## YOUR TASK
Collect all lines from the records below that include the word "DDKLTIDFEGFIDNAPFEGGKAENFNLILGSKQMLEDFEKALLGMQAGEEKEFPLTFPSKYHAEHLAGKEAFFKVKLHQIQAREML".

[SUPPLIED INFORMATION]

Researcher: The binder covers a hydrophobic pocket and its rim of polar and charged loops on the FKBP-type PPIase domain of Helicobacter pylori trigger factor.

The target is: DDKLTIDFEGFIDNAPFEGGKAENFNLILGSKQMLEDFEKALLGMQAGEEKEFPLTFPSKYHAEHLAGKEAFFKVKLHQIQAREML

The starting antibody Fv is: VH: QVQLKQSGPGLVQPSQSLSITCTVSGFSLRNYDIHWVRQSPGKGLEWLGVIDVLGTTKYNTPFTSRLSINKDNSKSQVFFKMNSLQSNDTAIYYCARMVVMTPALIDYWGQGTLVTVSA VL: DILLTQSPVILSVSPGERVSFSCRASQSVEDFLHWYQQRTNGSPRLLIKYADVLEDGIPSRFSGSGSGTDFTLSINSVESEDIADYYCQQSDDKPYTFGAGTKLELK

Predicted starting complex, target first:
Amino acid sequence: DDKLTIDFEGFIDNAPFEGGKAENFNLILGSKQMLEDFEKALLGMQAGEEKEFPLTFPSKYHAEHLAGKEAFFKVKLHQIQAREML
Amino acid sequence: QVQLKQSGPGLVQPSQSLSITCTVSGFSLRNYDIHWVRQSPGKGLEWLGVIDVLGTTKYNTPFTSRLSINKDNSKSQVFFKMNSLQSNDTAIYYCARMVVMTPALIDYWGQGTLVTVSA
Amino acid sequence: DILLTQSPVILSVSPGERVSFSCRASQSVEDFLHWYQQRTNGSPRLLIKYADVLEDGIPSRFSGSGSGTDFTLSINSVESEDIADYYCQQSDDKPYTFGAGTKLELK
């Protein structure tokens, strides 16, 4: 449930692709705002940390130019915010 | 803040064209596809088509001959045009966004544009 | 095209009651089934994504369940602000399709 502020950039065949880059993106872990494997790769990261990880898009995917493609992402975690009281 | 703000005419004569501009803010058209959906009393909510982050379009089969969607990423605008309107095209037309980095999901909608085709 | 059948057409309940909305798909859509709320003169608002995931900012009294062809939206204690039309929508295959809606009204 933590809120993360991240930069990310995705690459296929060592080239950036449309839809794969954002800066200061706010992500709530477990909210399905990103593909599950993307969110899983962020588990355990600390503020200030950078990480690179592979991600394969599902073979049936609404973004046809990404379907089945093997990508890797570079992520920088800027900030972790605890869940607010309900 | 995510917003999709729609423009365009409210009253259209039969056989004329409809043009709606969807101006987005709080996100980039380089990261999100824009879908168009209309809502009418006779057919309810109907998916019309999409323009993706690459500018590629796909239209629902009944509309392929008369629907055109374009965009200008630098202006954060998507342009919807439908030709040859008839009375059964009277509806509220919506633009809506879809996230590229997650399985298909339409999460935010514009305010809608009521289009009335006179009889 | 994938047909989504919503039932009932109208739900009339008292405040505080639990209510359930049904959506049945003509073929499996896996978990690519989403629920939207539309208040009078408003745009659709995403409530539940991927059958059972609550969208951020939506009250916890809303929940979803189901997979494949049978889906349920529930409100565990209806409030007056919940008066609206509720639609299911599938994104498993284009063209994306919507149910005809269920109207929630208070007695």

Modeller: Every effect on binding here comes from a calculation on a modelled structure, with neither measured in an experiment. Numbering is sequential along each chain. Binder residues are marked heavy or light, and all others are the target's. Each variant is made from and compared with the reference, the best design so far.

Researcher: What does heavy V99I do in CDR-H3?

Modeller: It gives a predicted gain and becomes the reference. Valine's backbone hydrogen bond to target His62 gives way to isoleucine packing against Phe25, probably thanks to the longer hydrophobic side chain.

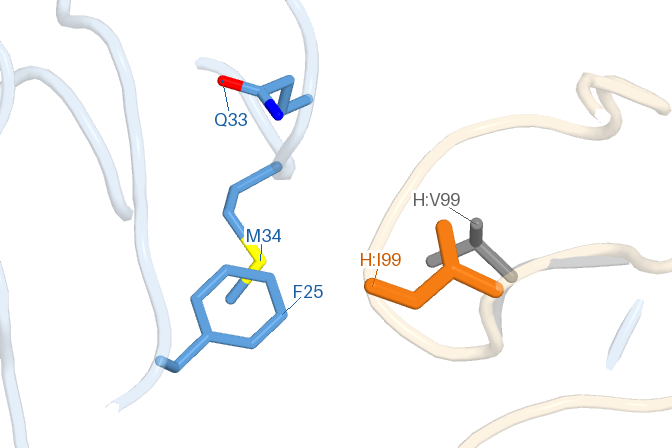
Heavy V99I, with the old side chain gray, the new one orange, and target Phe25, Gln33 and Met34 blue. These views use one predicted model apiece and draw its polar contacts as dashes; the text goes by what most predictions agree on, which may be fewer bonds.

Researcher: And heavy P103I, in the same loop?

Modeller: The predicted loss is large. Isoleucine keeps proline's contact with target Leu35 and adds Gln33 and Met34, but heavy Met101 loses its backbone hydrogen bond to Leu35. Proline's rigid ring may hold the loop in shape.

[/SUPPLIED INFORMATION]

## SOLUTION
The target is: DDKLTIDFEGFIDNAPFEGGKAENFNLILGSKQMLEDFEKALLGMQAGEEKEFPLTFPSKYHAEHLAGKEAFFKVKLHQIQAREML
Amino acid sequence: DDKLTIDFEGFIDNAPFEGGKAENFNLILGSKQMLEDFEKALLGMQAGEEKEFPLTFPSKYHAEHLAGKEAFFKVKLHQIQAREML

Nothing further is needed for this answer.